3.ボランティア

3.ボランティア

問題
これからの日本の社会にとって重要であると思われる問題を一つ取り上げて、それについて八百字程度で論じなさい。

  (添削記号については、「凡例」参照のこと)

  する人にとってのボランティアの意味
 人はなぜボランティア活動をするのだろうか。それは他人の問題は自分の問題でもあるという意識があるからだろう。言いかえれば、我々が(×なし)自分と他者(×なし)のつながりを信じているからだといえる。(×であるが、)今日このつながりは広がりにおいても複雑さにおいてもますます規模が大きくなっている。その原因は、(×の一つは)現代の経済や情報が国際化していることにある(×事であろう)。
 ここで生じる問題は、大きな問題に対して我々の力があまりに小さいこと(×事)である。具体的には、世界の人々の(×自分や他人の)痛み・苦しみ・病・死などが、あまりにも私たちの手の届かないところにあるということ(×なし)である。
 (×改行なし)病を否定し、死を遠ざける現代社会の中で、我々は他人の不幸をメディアによって間接的な(×浄化された)形で受け取り、自分だけは一生健康で生きられると思っている。しかし、ボランティアに参加し、(×なし)災害や貧困などを目(ま)の当たりにすることで(×目にして)、我々は他人の不幸に対する自分の無力を感じる。さらにこれをきっかけにして、逆に我々は人間が生と死(×なし)の対立を同時に持って生きている存在であり、死がなければ生の輝きや尊さも分からないこと(×事)を確認するのだ。こうして(×なし)我々はこの無力感を通して他人の苦しみ、悲しみを知り、他人の視点に立つこと(×事)ができ(×出来)るのである。
 このように、ボランティアとは、現代社会に欠けている豊かな生のあり方を行動によって手に入れようとするものであり、他人の生き方、すなわち自分とは(×自身の)別の生き方を(×読点なし)今までの自分の中に取り込んで行くこと(×事)だと(×言)える。
 (×改行なし)日本ではボランティアが「自己犠牲」や、「大胆な行動」と結びついて考えられがちだが、(×まず)「自分と他人とが(×が)、これまでとは違ったかかわり方ができること(×出来る事)を知る」(×事の)喜びを、まず(×が)正当に評価する(×される)べきだと私は考える。
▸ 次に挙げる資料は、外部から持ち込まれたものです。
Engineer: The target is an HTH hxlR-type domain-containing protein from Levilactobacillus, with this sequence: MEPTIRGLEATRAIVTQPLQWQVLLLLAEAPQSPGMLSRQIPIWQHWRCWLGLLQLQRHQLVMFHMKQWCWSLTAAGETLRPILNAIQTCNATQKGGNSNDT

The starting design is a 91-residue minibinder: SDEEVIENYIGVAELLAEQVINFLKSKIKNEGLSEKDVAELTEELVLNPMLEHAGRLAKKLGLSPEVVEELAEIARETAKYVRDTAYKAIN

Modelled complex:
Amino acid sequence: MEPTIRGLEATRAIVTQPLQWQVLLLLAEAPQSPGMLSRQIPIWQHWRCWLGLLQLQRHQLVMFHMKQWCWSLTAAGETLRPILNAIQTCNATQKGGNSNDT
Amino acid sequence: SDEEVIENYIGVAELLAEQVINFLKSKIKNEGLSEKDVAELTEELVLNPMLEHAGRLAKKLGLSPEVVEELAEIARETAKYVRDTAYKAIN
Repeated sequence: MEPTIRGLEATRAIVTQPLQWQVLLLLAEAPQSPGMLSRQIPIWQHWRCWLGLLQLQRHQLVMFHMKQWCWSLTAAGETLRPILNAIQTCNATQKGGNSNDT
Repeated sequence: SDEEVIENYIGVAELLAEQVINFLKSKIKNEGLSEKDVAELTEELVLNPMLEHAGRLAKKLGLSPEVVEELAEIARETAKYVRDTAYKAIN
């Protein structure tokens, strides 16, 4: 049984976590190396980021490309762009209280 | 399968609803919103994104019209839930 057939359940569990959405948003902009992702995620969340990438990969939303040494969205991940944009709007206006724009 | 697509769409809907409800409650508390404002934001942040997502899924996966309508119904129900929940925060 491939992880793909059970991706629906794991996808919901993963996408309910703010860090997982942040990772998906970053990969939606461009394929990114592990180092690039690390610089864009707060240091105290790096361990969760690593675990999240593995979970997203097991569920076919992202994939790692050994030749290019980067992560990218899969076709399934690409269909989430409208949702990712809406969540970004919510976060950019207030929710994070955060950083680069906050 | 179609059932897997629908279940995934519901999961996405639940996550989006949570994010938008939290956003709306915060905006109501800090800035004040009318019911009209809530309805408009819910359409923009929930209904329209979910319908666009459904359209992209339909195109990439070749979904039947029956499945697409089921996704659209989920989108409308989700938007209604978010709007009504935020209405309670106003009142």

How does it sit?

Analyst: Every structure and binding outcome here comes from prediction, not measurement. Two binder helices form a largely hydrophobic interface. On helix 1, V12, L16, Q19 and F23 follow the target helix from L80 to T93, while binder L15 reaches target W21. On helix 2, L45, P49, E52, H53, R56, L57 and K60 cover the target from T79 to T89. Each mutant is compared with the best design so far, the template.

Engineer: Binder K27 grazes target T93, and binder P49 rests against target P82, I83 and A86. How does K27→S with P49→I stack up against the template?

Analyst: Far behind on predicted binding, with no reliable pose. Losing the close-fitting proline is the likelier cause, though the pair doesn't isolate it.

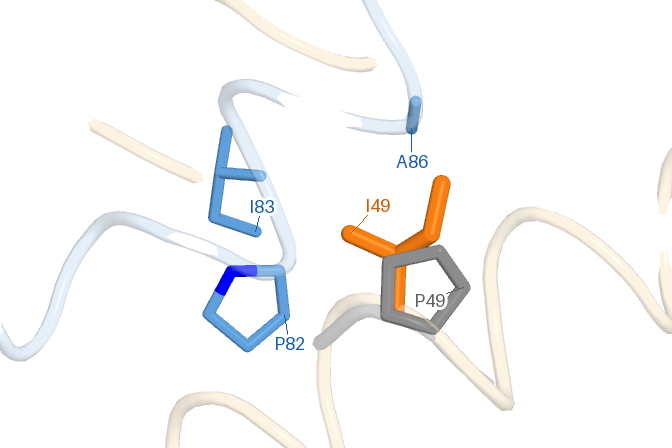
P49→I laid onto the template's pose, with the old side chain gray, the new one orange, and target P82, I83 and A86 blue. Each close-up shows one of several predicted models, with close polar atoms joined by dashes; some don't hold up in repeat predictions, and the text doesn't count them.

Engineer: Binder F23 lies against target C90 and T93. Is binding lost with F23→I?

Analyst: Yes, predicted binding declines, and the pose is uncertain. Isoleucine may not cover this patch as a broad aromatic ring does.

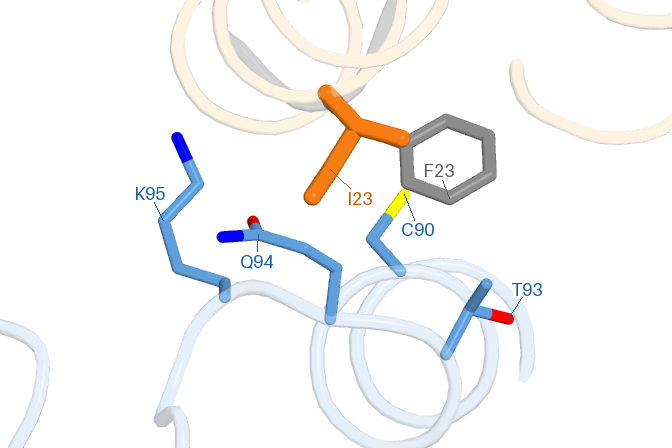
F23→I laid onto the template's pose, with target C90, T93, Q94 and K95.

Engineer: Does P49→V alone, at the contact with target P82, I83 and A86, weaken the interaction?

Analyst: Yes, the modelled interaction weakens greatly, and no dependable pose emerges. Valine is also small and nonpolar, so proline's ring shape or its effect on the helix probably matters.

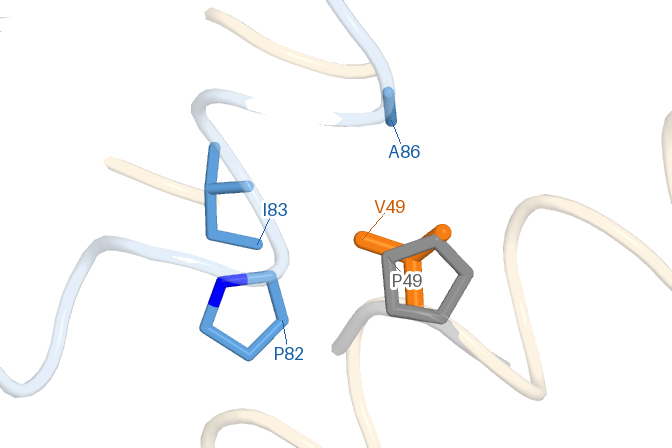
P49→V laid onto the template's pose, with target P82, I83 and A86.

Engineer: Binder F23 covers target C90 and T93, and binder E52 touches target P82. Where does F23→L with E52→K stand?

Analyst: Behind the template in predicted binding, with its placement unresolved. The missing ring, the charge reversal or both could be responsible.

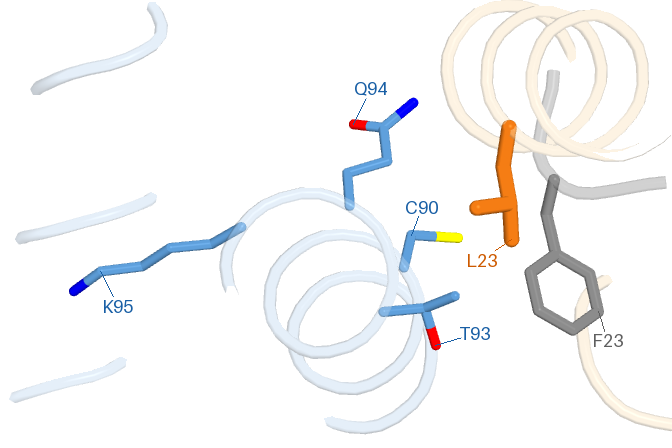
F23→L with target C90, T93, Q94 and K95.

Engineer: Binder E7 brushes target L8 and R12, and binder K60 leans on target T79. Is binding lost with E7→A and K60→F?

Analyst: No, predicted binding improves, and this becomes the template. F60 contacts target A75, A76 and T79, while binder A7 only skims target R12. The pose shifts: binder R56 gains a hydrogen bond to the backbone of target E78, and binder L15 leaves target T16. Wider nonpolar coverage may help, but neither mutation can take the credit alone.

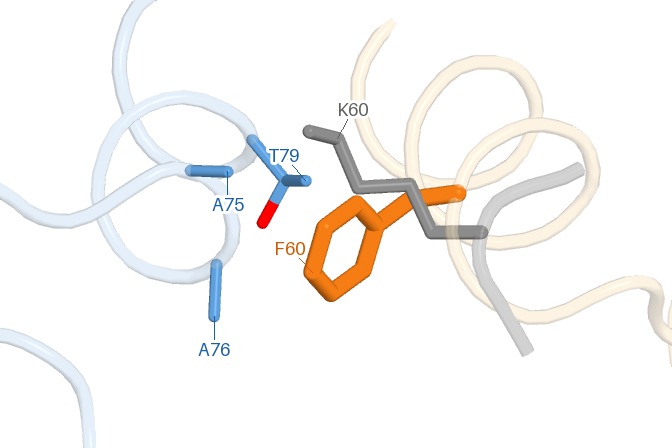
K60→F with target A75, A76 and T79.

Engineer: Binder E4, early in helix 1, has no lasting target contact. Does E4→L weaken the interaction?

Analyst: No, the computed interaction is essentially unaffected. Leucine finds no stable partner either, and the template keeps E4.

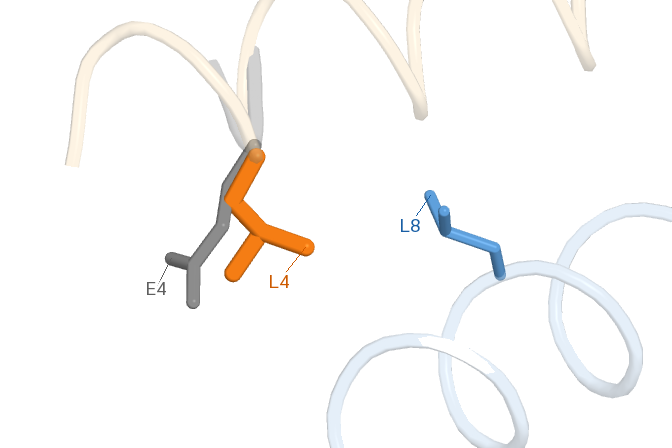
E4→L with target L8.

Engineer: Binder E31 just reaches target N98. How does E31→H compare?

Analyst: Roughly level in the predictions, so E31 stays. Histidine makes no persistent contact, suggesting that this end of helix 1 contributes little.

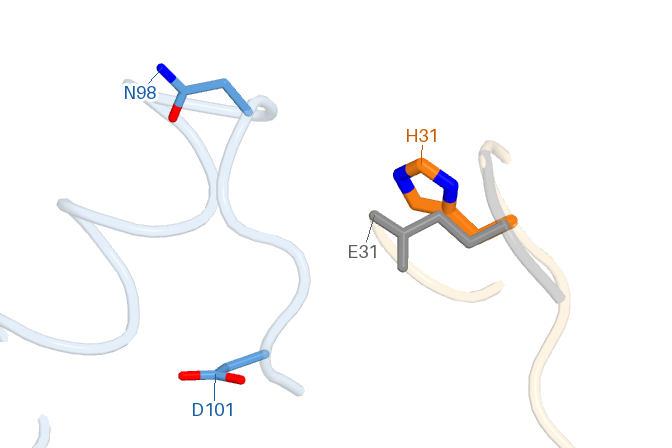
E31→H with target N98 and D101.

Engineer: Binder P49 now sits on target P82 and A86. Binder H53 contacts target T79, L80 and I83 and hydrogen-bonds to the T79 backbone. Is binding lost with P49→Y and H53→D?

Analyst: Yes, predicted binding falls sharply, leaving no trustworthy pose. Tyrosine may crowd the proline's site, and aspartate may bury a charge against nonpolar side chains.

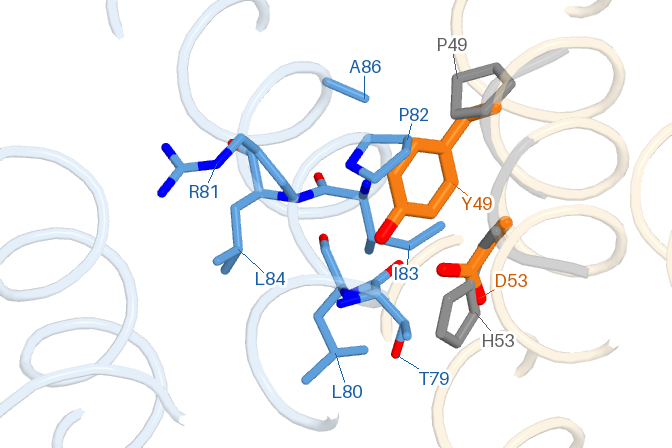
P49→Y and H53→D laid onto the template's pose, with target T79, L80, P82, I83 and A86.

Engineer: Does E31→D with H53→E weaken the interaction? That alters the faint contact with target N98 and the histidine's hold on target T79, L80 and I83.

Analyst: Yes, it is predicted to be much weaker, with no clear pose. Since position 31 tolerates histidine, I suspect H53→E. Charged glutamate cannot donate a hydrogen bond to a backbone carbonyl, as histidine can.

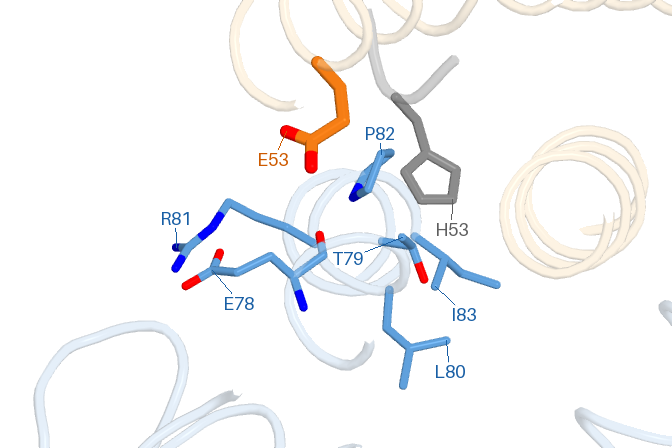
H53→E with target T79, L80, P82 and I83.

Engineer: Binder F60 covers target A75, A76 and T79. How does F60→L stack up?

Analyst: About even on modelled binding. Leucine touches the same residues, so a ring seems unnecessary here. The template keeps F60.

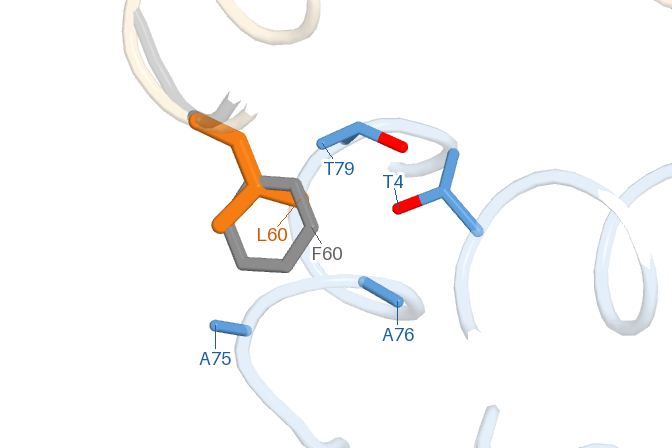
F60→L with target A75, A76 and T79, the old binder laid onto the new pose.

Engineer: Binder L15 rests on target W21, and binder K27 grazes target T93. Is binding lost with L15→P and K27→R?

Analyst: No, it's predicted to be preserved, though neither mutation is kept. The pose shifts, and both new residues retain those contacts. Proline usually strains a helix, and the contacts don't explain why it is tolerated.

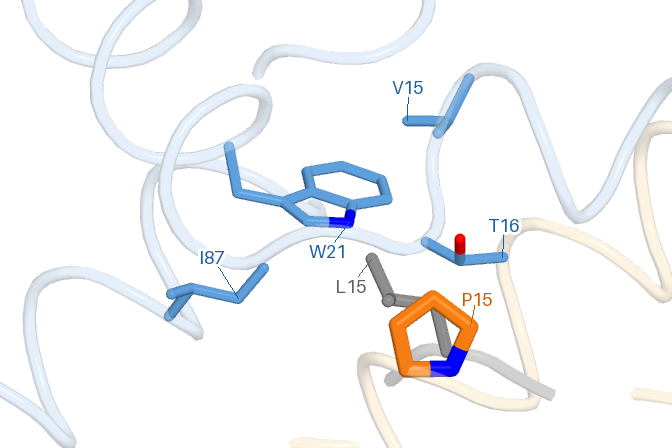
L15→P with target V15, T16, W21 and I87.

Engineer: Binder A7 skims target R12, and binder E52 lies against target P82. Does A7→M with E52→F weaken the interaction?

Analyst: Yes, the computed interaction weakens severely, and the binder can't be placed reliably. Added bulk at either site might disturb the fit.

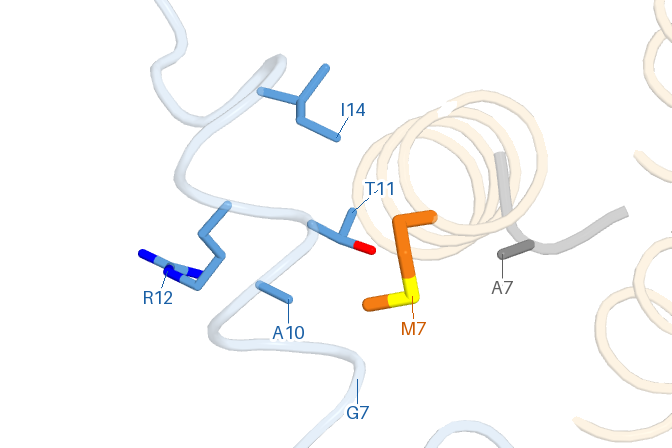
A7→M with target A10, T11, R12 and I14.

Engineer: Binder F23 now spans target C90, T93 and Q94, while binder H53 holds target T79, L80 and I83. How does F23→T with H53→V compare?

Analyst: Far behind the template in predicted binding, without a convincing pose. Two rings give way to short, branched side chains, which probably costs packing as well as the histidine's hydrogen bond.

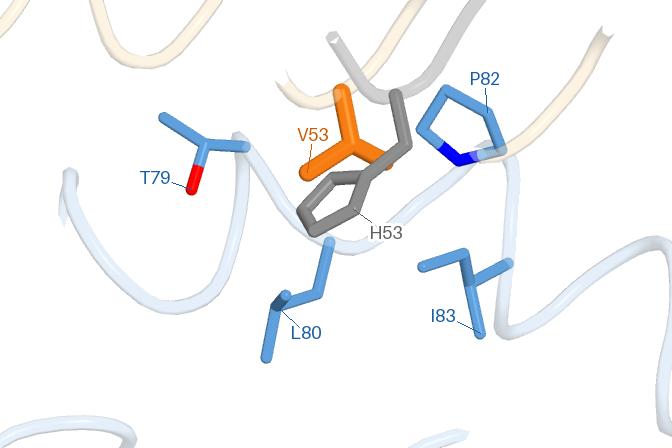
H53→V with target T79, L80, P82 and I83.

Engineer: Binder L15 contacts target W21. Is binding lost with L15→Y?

 この文章には、大人でもすぐには思いつかないようなユニークな深い発想がある。このような発想は、アドバイスを受けてちょっと考えたり、字句の修正をしたりする程度では絶対に手に入れることができないものだから、とても貴重だ。
 ただ惜しいことに、筆者が書いたままでは、文章の元になる考えの要素はあっても、それをしっかりまとめきるまでには至っていない。中途半端に把握している論理のつながりをもっときっちり自分でつないで、添削後の文章のレベルまでもっていく力を養うことが筆者の今後の課題だ。